Tapan Parikh, associate professor in the Department of Information Science at Cornell Tech, has been named faculty director for the Milstein Program in Technology and Humanity at the Cornell Tech campus. He joins his counterpart, Amy Villarejo, professor of performing and media arts, who is faculty director on the Ithaca campus.

Tapan Parikh

The Milstein program is a collaboration between the College of Arts and Sciences and Cornell Tech and offers a unique multidisciplinary curriculum to a cohort of 100 students. The first class of Milstein fellows were recently selected and will begin as first-year students at Cornell this fall.

Parikh’s research focuses on human-computer interaction and the design and evaluation of information technologies for education, civic participation and international development.
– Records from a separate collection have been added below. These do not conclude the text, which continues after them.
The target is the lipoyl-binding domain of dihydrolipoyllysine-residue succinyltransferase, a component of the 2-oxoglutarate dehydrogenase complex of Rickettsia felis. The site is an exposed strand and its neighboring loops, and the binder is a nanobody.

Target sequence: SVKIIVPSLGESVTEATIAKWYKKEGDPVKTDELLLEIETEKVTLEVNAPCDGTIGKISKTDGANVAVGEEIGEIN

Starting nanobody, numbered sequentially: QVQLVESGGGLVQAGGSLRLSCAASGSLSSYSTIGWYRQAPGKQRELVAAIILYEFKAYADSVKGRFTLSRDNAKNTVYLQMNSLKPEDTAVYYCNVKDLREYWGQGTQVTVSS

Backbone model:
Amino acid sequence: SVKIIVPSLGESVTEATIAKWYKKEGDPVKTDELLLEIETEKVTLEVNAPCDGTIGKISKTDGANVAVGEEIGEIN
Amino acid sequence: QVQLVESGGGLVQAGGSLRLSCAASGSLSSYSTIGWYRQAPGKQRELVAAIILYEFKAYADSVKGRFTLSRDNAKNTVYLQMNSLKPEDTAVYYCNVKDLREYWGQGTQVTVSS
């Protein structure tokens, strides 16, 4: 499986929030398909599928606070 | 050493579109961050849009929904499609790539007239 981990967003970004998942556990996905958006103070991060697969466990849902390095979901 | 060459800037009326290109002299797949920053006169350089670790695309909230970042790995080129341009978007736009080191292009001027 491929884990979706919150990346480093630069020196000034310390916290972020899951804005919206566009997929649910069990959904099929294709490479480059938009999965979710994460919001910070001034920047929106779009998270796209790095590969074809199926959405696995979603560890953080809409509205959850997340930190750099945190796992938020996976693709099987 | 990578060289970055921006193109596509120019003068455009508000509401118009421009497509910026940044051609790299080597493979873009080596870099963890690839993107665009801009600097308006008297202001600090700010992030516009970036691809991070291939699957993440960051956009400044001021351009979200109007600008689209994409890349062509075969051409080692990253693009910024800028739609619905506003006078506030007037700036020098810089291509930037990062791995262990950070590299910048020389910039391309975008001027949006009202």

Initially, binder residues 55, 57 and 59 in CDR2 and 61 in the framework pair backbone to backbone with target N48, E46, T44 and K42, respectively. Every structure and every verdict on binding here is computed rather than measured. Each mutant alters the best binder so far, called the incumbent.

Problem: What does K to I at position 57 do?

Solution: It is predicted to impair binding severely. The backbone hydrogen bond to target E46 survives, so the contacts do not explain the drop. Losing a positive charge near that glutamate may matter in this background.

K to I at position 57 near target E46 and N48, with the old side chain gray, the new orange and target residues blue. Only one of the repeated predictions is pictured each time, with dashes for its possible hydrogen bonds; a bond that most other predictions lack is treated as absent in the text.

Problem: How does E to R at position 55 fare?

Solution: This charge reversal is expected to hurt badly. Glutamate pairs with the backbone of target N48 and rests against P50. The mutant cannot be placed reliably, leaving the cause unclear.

“My research group studies how information and communication technologies can empower communities to address shared challenges and determine their collective futures,” Parikh said.

As faculty director for the program at Cornell Tech, Parikh will manage the program for the two summers that Milstein students spend in New York City. Those summers will be filled with classes covering core topics in data analysis, programming and user-centered design, and will also include a class Parikh will teach focused on a service-learning experience.

That class will be patterned after a graduate class he currently teaches that pairs teams of students with community organizations for service and design projects.

“Students are learning a lot of theories and techniques in my class, but I want them to understand how those apply in real-world concepts,” he said. “That’s what is missing in the technology world, this notion of who our is work for and why are we doing it.”

Parikh said technologists can find themselves in a bubble, thinking that they are the only ones capable of solving the world’s challenges.

“As computer scientists, we often think that our thing is the special sauce that makes the world come alive, but the world is already alive,” he said. “We have to recognize people not only as sources of data but as sources of inspiration. That’s my vision for how technology should evolve in the 21st century – that there will be more porous boundaries between the tech makers and the people who use technology.”

Kathy Hovis is a writer for the College of Arts and Sciences.